Although Knox admits that he cannot understand why God Himself has not removed such a female tyrant from her “unjust authority,” he predicts her end will come--and soon. "I fear not," he says, 
that the day of vengeance which shall apprehend that horrible monster, Jezebel of England, and such as maintain her monstrous cruelty is already appointed in the council of the eternal, and I verily believe that it is so nigh that she shall not reign so long in tyranny as hitherto she hath done, when God shall declare Himself to be her enemy, when He shall pour forth contempt upon her according to her cruelty and shall kindle the hearts of such as sometimes did favor her with deadly hatred against her that they may execute His judgments.
Knox’s prediction that Mary would not reign long was proven correct. Mary Tudor’s death was near at the very moment Knox proclaimed that “the trumpet hath once blown”: the English queen died on 17 November 1558, a matter of a few months after The First Blast of the Trumpet against the Monstrous Regiment of Women was published.

If Knox felt any triumph at the death of the woman who had presumed to rule England, it could not have lasted for long, for she was succeeded on the throne by another female ruler, her half-sister Elizabeth. And, shortly thereafter, yet another queen joined the ranks of “monstrous” women when Catherine de’ Medici became regent in France.

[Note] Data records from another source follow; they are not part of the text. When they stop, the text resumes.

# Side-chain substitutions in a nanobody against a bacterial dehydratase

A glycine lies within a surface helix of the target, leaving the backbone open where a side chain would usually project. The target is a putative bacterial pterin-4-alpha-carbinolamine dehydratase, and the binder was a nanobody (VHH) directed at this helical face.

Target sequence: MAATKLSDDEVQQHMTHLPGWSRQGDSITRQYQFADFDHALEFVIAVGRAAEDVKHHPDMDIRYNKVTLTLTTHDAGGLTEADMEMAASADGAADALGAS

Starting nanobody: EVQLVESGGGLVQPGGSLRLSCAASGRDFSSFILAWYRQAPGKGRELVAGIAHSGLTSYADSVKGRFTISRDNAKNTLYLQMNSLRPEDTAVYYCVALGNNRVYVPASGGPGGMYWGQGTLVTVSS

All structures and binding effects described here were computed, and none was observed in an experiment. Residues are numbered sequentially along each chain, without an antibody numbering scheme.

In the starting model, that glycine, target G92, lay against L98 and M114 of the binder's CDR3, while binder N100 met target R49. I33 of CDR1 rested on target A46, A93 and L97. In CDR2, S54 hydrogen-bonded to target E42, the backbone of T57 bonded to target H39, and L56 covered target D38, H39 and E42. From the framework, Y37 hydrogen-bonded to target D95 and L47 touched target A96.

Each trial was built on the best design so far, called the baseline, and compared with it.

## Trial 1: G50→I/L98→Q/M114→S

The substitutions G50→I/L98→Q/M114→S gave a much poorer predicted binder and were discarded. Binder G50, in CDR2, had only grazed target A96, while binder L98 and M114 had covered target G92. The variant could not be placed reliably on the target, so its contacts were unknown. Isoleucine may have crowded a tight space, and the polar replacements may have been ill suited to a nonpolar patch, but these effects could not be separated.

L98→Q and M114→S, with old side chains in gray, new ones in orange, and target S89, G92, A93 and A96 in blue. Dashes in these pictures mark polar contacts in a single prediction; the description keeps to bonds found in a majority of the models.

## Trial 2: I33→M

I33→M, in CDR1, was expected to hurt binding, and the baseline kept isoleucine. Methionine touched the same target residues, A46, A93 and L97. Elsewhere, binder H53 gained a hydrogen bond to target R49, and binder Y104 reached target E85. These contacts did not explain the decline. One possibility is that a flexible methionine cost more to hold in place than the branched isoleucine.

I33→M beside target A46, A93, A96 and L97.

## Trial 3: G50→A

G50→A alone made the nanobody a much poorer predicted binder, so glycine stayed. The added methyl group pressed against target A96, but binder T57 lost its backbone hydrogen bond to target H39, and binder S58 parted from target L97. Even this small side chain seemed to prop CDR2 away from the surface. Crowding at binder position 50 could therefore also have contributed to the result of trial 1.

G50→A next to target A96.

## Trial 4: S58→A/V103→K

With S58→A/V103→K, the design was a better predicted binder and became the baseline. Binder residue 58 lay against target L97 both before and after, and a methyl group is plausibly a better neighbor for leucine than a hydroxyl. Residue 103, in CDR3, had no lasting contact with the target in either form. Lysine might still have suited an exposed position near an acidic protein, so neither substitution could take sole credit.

And as I hope this blog has illustrated over the last few months, despite Knox's outrage at the "monstrous" regiment of women, women had been governing--and governing well--for centuries. And would continue to do so, no matter how "monstriferous" he (and many men) thought it was . . .

*This post has been adapted from Debating Women, Politics, and Power in Early Modern Europe, where I give an extended analysis of Knox's arguments, of the debate about female sovereignty that was ignited by The First Blast of the Trumpet, and about women writer's responses to the question of women's political abilities.